*Record set*.
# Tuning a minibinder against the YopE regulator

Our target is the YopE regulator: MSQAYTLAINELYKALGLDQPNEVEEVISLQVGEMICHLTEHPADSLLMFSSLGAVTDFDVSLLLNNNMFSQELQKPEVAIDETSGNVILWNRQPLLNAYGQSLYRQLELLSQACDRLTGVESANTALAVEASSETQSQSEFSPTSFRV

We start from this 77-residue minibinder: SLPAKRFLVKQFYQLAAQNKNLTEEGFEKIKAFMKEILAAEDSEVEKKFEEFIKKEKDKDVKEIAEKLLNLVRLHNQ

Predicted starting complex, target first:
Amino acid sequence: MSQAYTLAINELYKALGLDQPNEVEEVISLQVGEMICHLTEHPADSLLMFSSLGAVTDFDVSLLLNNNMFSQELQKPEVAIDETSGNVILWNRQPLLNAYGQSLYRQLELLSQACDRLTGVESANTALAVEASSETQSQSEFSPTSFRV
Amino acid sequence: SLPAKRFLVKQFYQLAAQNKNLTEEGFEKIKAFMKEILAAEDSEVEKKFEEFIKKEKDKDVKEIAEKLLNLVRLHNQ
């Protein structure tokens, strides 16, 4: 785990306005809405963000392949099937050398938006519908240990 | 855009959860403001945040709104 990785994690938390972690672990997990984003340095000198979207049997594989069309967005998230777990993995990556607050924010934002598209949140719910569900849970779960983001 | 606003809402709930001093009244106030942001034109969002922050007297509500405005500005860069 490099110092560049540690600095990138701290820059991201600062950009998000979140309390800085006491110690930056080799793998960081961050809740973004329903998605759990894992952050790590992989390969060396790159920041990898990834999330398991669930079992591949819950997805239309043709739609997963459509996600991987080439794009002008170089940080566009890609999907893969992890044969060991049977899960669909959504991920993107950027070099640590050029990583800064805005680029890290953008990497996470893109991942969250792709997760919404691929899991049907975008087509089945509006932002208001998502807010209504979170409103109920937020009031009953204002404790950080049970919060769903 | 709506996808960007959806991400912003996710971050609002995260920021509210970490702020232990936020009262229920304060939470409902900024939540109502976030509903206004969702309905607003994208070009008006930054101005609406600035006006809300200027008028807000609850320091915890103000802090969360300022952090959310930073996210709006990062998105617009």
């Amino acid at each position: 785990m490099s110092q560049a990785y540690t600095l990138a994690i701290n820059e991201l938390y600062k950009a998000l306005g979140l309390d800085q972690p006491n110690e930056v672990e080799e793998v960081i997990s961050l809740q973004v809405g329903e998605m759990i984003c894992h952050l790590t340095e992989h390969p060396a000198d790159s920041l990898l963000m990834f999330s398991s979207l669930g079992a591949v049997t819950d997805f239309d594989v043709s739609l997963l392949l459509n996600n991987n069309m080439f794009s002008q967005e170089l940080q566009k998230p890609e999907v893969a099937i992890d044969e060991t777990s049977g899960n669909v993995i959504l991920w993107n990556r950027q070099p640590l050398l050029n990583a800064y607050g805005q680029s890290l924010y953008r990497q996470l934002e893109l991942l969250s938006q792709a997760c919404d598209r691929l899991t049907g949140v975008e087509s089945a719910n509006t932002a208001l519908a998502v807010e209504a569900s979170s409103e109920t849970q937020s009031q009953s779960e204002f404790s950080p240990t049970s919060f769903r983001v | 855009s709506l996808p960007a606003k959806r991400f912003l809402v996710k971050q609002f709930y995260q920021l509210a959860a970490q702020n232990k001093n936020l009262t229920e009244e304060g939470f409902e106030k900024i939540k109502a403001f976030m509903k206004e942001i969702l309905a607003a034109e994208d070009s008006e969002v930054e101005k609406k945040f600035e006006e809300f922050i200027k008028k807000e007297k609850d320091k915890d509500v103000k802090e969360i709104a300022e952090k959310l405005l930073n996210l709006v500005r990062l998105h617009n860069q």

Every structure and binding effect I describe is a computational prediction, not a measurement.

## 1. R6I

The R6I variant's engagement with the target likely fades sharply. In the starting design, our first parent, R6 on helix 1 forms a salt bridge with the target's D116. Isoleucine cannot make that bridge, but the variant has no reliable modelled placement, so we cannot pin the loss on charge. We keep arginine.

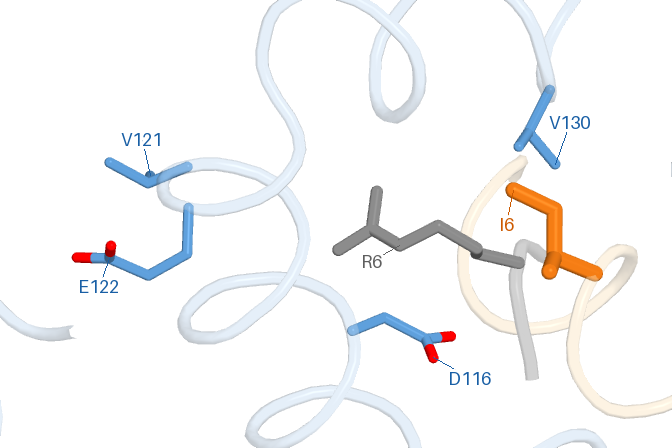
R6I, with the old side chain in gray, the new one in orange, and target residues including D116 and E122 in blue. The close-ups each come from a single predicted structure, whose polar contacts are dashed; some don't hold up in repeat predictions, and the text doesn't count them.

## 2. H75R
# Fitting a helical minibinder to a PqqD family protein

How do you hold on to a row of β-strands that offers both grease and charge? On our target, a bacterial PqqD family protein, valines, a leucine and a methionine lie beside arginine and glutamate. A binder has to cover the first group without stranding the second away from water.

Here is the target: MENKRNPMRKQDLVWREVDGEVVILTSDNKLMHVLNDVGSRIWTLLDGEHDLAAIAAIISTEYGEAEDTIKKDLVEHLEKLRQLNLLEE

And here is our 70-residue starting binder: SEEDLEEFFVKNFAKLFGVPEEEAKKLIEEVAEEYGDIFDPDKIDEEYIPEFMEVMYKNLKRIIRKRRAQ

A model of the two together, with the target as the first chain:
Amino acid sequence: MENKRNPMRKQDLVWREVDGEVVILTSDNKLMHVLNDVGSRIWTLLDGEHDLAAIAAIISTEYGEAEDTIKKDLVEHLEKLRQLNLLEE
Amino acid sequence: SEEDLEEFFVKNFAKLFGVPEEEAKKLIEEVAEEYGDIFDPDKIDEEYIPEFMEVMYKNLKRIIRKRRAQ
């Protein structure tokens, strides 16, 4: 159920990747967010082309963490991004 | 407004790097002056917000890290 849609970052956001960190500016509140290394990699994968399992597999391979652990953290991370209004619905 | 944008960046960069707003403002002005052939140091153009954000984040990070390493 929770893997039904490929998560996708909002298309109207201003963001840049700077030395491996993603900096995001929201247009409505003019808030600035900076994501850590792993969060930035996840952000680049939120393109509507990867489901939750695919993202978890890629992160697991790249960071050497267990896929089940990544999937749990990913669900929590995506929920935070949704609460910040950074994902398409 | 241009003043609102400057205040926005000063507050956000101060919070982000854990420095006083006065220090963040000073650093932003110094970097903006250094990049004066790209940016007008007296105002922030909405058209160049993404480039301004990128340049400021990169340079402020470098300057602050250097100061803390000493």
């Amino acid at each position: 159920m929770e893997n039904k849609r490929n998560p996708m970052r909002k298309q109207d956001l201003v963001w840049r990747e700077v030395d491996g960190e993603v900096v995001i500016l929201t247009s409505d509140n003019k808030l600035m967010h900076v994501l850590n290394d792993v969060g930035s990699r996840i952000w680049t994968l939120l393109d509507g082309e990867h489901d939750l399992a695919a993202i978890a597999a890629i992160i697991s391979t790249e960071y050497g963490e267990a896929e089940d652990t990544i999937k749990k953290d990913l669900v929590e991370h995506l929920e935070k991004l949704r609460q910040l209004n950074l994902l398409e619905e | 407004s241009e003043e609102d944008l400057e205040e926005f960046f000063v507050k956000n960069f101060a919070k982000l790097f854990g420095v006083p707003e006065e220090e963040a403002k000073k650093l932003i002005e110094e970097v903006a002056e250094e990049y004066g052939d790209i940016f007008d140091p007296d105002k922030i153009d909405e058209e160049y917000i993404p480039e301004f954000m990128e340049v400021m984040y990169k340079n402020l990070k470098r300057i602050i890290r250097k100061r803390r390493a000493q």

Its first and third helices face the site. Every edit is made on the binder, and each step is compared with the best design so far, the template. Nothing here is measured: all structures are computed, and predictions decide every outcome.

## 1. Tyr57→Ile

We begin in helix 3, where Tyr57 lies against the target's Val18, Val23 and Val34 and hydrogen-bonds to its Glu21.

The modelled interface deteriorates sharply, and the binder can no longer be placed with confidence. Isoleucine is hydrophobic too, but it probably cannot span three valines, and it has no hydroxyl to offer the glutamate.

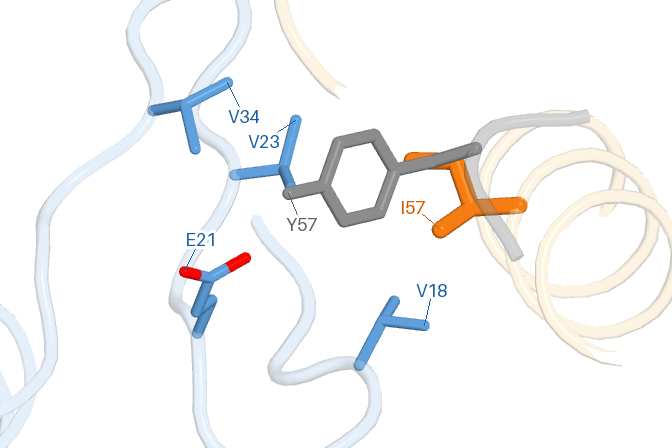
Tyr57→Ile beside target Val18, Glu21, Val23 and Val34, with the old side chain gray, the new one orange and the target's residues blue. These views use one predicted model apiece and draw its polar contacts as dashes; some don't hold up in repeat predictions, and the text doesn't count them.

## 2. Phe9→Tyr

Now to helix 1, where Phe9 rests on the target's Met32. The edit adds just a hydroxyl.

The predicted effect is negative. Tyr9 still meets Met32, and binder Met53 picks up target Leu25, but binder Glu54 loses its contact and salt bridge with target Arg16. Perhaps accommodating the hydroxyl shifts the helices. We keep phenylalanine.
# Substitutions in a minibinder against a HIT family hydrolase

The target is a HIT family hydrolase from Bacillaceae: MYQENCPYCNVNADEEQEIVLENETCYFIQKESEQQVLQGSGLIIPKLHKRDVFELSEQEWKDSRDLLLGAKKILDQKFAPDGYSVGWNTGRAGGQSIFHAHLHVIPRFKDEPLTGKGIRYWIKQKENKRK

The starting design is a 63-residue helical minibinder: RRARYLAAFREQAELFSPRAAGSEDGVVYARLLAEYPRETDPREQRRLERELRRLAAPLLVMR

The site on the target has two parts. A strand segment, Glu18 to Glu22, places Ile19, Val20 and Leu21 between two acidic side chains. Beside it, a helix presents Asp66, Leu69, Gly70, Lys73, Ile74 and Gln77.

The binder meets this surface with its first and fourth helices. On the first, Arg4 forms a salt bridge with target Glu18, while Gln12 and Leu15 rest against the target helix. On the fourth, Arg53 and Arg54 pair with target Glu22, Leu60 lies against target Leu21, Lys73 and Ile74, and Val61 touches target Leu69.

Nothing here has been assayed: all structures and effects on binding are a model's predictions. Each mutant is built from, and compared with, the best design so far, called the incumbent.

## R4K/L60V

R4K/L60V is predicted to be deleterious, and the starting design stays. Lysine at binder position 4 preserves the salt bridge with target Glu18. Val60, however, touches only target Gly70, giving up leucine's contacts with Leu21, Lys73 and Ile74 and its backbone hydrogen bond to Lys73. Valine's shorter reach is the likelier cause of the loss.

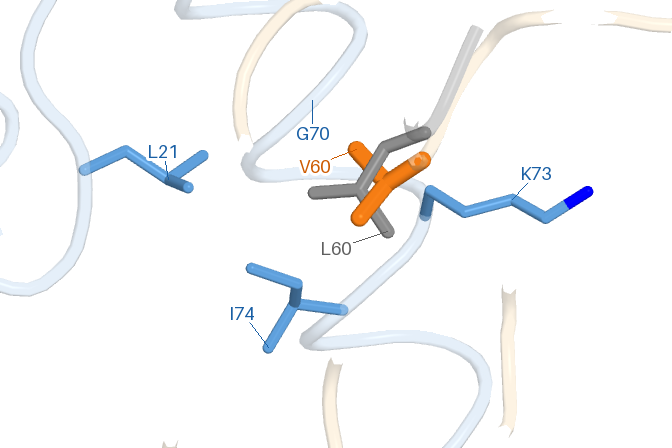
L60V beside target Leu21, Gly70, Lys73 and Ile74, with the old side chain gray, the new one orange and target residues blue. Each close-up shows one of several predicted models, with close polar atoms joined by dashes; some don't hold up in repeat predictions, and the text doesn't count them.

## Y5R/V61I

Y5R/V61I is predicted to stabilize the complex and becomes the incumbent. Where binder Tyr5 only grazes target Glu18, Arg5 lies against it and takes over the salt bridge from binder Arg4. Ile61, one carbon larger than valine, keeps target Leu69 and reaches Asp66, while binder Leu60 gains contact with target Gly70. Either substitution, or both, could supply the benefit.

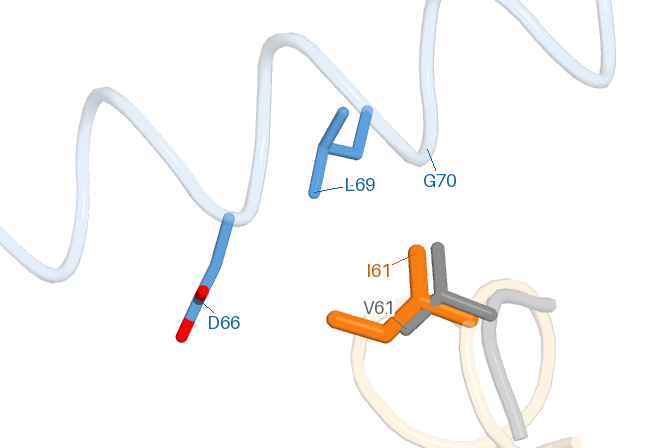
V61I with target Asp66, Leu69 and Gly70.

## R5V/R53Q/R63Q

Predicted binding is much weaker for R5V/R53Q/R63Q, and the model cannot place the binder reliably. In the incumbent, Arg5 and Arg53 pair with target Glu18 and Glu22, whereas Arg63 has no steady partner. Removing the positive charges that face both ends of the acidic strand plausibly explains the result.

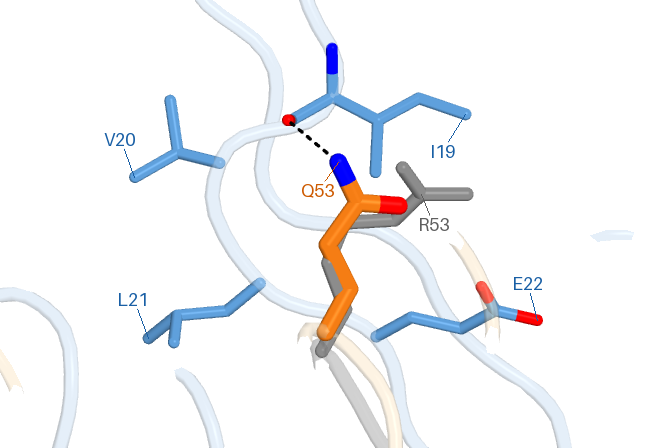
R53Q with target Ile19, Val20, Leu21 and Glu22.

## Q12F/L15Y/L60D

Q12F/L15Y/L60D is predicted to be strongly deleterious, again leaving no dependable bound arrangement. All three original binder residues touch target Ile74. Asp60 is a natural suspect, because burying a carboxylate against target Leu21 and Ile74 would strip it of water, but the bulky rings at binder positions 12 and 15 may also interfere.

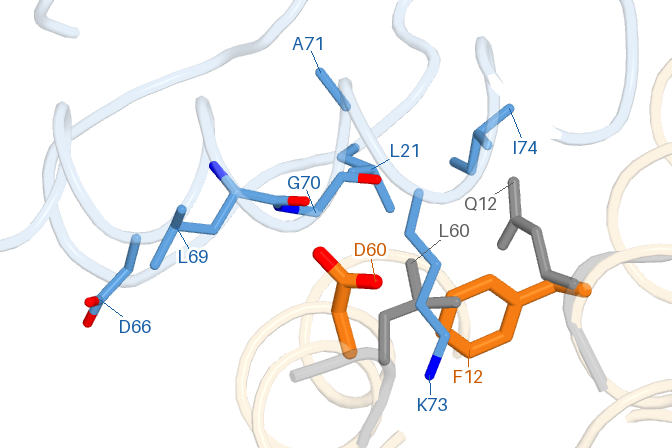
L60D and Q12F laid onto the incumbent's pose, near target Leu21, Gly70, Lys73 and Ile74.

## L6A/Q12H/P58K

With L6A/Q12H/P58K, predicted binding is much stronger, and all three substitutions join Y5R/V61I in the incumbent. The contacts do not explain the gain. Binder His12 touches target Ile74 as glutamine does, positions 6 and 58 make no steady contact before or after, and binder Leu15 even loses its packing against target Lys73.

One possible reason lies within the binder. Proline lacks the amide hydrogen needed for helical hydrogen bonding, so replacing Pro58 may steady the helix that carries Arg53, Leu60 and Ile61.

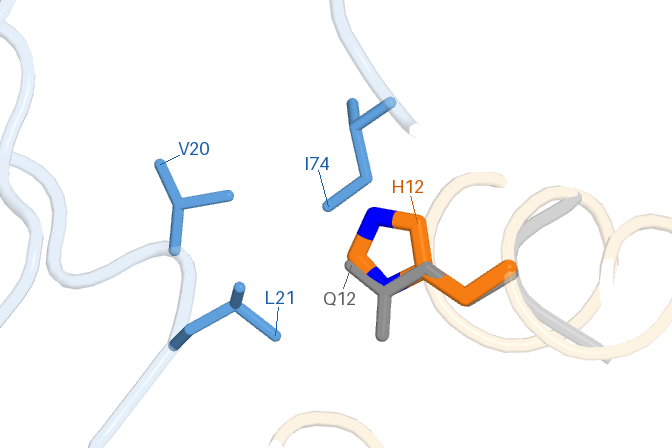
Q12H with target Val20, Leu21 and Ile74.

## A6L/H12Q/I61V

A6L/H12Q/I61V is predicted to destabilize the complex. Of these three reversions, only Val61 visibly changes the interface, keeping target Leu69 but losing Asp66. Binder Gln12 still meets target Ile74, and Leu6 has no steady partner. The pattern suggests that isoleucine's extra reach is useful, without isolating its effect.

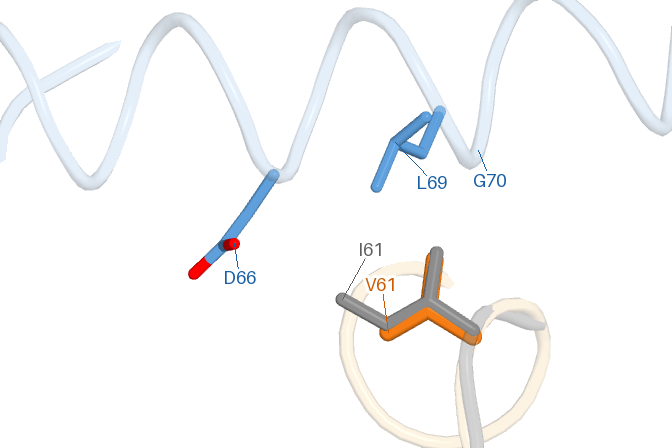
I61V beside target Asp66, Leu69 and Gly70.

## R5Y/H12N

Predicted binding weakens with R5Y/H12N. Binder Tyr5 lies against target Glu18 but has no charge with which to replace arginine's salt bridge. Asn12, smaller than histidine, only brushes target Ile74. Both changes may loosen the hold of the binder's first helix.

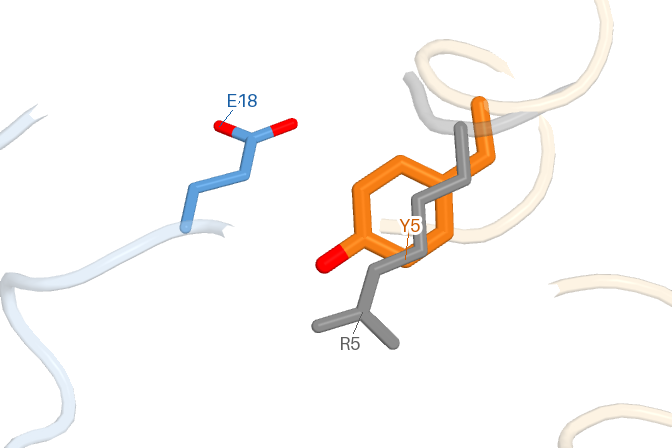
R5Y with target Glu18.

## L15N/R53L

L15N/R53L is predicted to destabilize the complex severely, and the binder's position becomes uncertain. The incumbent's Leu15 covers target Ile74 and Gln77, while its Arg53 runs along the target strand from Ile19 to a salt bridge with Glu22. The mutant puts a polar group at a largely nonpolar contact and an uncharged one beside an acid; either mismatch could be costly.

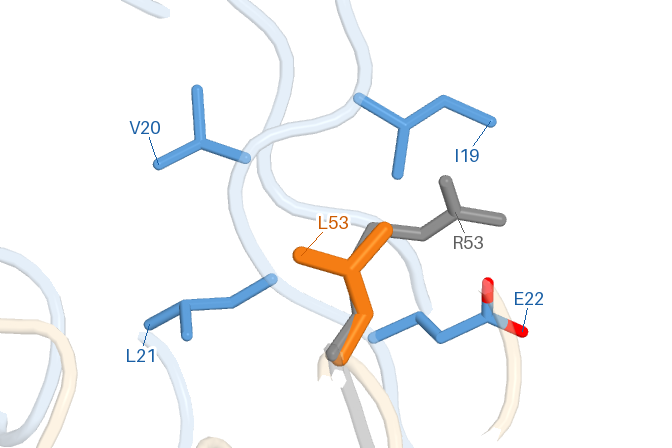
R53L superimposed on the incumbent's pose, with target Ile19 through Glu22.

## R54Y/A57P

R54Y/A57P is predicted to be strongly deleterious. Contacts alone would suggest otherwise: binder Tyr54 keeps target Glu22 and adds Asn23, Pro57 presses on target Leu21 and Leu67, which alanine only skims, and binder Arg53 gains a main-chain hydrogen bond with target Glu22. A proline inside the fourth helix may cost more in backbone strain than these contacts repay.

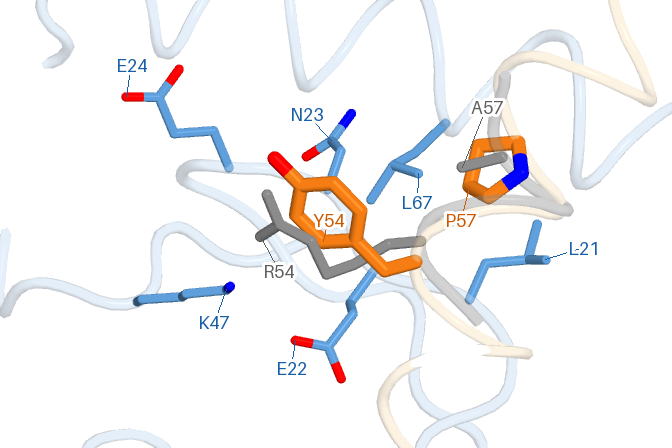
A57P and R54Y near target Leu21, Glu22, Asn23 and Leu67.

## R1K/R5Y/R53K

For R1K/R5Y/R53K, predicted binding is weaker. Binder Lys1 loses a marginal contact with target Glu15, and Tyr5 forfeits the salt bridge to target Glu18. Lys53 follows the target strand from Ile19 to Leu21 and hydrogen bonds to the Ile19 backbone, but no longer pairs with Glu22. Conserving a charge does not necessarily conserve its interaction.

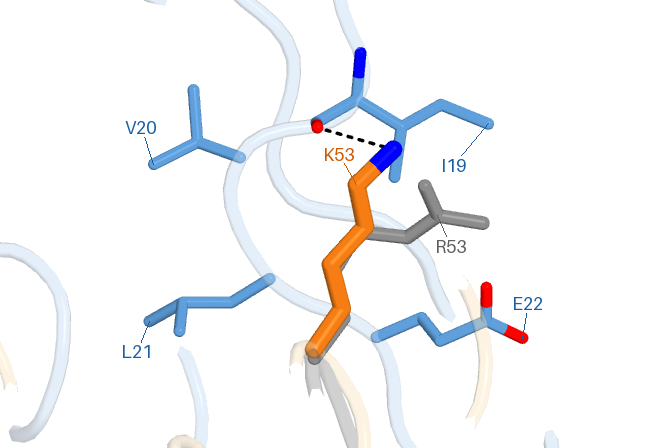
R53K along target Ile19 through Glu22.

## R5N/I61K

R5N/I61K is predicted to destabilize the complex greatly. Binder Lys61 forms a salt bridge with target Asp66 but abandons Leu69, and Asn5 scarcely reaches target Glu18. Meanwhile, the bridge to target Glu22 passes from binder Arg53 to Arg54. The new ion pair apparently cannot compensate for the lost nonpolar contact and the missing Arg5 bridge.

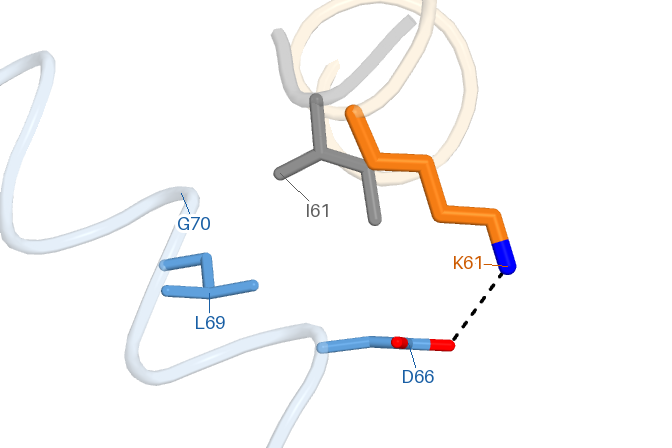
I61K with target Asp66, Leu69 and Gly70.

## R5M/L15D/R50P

*Exercise objective*.
Each line that holds the string "regulator" is to be copied from the entries above.

*Response box*.
# Tuning a minibinder against the YopE regulator
Our target is the YopE regulator: MSQAYTLAINELYKALGLDQPNEVEEVISLQVGEMICHLTEHPADSLLMFSSLGAVTDFDVSLLLNNNMFSQELQKPEVAIDETSGNVILWNRQPLLNAYGQSLYRQLELLSQACDRLTGVESANTALAVEASSETQSQSEFSPTSFRV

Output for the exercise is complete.